» Your instructions
Establish the number of lines below that contain the string "MKKQTLFLLFLLLTMPGLLRAQSRMTFNNLPLTGTVEEMAGKLMAQGFTHLKTDKNMIYLKGRHLGRDCEVVLLATPLTQTIWKVHVALPKDLTWLSLKTNFSLLQKQLESQYGFAETYQTFQPPCSDGDGKELQALTGGKCTWMAVWKMAQGTLLMEIQARGLISLSYEDGANLTLKHEEEKLLLRNRP". State that number alone.

» Material to process
⟨
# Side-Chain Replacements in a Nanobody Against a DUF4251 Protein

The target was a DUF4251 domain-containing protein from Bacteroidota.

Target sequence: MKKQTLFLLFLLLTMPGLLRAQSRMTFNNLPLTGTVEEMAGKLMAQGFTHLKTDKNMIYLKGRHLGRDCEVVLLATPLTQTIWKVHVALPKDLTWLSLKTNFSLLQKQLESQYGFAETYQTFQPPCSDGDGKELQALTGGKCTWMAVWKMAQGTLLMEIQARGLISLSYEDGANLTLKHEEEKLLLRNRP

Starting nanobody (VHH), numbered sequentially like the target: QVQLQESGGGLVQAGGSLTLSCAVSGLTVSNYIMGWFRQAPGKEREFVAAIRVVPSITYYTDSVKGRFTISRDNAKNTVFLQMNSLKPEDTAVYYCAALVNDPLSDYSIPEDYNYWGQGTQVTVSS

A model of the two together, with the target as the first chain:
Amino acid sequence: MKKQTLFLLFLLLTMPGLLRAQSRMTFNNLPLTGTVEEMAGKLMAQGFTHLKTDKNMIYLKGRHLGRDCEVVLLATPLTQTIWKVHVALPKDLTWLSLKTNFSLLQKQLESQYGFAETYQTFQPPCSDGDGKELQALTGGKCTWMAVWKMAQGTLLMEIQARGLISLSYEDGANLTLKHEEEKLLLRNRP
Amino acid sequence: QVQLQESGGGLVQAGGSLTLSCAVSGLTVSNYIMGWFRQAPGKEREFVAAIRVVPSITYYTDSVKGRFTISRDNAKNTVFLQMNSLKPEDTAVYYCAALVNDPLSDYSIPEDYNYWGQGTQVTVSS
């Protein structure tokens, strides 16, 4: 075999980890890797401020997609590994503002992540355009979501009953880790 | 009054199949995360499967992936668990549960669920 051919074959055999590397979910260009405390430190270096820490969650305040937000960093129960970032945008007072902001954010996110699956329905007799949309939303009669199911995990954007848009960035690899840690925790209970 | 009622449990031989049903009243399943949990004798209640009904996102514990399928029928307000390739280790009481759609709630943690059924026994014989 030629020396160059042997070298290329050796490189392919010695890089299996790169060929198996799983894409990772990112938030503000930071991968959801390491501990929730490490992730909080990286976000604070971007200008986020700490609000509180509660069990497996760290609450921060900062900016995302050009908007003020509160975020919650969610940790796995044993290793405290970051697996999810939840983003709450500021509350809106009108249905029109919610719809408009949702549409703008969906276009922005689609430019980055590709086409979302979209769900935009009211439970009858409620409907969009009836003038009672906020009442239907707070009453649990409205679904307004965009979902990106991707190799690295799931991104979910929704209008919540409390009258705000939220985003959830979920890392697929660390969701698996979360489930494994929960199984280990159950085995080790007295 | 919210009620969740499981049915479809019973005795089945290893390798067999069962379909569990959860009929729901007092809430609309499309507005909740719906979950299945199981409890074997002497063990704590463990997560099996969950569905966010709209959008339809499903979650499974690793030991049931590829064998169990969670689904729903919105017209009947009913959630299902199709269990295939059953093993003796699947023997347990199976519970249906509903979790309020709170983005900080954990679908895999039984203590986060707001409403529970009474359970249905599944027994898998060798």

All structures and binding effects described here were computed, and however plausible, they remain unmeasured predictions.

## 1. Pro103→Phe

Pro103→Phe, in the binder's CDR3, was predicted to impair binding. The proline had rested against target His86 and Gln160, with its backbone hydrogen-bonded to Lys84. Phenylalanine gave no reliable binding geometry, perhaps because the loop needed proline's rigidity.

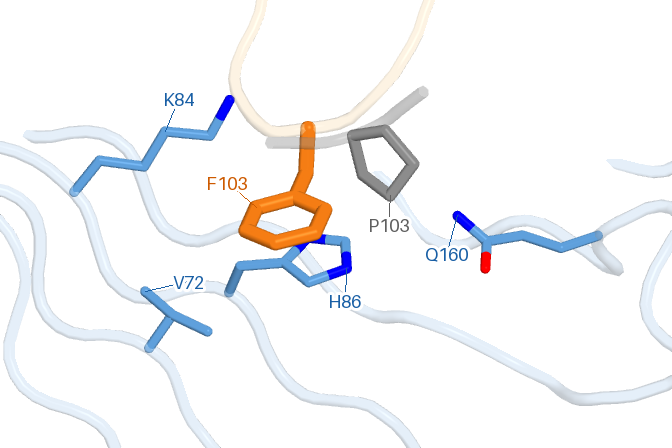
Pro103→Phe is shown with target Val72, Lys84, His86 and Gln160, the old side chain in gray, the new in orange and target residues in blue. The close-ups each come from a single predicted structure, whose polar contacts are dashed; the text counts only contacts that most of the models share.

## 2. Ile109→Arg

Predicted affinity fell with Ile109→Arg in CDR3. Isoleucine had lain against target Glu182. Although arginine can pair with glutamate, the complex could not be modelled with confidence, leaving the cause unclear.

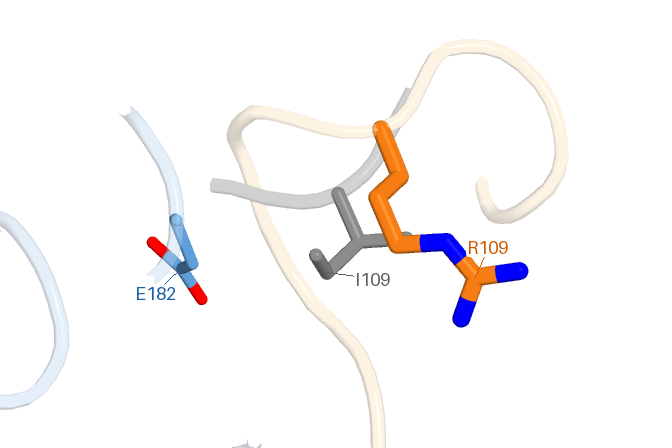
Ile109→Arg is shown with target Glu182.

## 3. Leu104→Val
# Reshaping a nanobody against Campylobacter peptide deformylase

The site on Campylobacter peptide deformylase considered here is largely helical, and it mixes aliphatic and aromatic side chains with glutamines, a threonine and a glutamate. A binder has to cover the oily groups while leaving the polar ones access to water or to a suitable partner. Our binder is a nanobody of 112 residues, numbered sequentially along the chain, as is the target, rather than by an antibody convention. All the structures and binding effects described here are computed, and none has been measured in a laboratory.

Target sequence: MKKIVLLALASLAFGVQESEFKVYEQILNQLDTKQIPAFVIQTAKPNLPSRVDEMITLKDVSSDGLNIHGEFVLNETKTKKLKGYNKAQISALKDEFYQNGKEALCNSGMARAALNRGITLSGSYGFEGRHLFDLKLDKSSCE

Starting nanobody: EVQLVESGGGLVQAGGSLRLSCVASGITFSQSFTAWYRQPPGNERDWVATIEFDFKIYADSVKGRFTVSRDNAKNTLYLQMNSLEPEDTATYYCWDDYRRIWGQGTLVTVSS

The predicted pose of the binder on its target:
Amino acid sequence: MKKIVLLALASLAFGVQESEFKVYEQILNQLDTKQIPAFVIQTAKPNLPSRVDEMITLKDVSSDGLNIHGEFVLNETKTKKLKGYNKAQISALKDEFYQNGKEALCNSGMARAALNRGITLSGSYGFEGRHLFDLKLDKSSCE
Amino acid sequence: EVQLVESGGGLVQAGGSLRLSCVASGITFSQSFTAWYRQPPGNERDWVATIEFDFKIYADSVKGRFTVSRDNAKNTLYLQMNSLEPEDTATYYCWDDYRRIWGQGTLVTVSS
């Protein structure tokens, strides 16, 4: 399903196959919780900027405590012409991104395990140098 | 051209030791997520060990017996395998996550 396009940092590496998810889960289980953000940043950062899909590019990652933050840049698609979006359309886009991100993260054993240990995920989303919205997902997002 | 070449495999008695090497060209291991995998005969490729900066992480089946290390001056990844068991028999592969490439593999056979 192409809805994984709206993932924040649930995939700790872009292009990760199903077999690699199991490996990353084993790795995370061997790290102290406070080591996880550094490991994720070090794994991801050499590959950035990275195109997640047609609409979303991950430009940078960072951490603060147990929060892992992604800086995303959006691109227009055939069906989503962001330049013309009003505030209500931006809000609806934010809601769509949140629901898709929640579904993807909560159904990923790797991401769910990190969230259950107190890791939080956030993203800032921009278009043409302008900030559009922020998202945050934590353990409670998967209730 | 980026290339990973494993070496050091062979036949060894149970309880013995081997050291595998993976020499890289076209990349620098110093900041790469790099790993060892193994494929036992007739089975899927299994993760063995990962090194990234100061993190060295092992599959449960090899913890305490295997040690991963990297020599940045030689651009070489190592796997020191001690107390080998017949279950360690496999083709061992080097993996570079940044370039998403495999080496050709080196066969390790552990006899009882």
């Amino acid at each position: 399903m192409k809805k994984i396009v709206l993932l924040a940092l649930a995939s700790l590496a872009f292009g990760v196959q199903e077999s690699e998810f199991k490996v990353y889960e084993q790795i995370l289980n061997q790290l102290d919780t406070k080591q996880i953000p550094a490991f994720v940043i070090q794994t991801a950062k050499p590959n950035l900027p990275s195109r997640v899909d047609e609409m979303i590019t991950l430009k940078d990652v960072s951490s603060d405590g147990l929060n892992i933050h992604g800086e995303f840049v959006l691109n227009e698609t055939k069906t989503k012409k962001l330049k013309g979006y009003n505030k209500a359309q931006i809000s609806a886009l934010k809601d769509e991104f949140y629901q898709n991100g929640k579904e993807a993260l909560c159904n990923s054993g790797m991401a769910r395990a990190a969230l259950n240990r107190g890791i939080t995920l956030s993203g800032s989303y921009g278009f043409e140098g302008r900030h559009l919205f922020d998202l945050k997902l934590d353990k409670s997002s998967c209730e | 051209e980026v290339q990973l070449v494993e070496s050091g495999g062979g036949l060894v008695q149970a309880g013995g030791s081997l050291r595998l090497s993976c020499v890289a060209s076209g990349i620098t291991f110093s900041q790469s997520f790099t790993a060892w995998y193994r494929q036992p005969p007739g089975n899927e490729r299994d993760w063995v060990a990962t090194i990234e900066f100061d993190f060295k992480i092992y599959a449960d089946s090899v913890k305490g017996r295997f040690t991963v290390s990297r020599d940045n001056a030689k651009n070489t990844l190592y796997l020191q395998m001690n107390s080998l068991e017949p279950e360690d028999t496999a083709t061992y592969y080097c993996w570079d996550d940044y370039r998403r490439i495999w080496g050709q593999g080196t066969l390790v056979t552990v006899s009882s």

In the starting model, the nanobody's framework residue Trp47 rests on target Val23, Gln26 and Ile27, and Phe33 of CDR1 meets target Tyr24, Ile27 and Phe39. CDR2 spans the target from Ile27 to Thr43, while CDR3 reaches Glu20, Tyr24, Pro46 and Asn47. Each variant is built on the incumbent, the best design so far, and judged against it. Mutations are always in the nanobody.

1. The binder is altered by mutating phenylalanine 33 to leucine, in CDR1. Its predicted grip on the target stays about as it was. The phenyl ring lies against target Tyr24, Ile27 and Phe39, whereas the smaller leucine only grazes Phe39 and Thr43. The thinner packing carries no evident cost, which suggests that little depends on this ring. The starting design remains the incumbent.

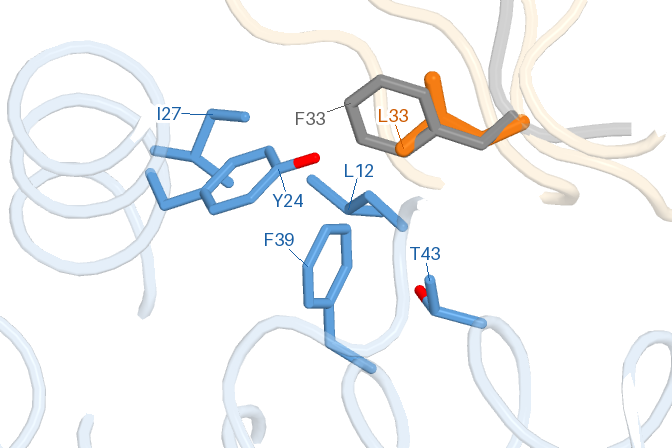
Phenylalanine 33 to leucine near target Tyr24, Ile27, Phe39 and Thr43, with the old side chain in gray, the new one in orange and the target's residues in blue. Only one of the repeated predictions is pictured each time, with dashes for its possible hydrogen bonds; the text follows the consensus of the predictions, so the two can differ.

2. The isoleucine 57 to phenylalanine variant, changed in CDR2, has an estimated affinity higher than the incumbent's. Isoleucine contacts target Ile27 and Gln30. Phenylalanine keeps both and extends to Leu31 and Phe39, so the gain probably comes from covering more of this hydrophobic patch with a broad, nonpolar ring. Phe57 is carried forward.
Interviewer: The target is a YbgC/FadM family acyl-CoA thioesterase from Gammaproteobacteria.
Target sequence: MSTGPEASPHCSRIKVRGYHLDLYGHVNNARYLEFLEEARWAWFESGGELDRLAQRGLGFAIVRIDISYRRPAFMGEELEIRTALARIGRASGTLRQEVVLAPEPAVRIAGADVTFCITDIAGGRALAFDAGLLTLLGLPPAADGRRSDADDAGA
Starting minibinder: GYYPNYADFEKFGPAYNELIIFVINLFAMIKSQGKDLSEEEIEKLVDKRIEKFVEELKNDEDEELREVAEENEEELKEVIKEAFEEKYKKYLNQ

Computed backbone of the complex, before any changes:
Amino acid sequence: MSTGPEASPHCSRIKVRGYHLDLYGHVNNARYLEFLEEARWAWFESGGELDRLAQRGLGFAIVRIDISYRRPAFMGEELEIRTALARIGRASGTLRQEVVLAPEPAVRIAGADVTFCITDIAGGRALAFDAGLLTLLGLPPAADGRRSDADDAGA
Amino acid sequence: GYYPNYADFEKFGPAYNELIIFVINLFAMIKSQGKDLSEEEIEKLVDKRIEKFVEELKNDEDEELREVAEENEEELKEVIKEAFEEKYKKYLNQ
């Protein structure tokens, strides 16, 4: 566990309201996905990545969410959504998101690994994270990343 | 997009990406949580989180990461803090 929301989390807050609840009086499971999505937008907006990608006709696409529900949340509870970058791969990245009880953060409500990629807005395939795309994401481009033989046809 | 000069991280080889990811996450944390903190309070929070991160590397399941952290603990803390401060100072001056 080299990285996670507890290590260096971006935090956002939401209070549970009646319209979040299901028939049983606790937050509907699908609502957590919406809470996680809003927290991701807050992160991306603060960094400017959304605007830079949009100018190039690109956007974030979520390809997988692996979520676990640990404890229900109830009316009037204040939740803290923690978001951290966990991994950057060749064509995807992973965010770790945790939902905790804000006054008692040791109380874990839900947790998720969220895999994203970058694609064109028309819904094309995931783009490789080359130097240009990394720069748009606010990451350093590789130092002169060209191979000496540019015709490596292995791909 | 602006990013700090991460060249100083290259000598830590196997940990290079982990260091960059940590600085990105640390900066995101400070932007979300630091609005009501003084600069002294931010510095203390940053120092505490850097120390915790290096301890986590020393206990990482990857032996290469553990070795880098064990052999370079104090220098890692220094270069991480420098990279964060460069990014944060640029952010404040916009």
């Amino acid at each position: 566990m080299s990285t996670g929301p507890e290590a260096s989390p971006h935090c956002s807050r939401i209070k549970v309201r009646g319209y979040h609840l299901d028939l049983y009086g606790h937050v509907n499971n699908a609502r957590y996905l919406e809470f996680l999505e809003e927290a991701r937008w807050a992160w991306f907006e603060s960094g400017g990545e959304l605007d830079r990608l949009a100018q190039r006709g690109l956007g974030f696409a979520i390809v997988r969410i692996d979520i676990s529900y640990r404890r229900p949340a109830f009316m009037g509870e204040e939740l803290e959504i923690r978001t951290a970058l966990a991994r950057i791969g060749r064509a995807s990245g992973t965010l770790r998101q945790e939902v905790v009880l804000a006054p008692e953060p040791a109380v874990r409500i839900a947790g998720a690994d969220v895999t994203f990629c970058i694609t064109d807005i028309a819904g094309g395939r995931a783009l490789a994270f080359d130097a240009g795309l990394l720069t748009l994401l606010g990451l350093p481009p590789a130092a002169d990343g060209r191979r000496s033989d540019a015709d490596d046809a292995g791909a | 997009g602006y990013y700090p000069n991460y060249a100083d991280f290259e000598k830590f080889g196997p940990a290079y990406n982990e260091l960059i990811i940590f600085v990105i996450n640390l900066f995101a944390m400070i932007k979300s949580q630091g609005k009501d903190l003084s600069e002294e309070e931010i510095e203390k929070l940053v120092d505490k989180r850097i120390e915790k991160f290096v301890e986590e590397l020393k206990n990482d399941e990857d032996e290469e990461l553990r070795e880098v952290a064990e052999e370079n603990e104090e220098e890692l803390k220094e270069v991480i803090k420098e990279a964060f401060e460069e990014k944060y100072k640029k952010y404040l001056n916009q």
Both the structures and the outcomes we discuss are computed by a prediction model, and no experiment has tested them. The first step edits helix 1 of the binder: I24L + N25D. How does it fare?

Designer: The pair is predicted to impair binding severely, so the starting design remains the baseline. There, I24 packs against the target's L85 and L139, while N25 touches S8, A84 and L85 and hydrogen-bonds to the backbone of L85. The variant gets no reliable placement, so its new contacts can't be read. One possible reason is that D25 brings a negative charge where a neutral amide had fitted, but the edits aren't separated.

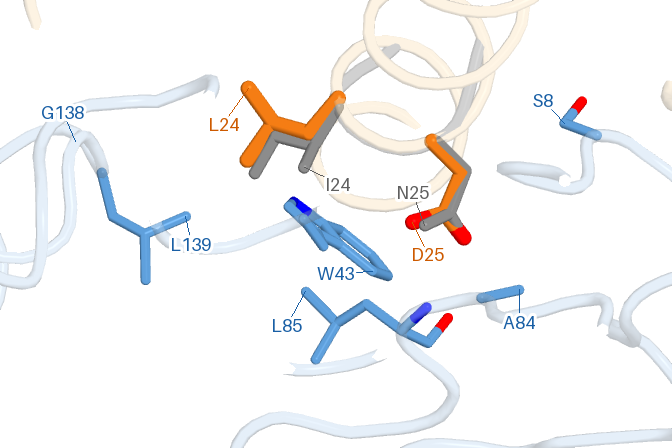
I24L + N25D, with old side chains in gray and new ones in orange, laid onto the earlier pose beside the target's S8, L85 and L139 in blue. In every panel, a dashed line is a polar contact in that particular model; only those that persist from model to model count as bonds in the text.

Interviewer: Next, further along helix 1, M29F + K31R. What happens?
⟩
» Finished exercise
2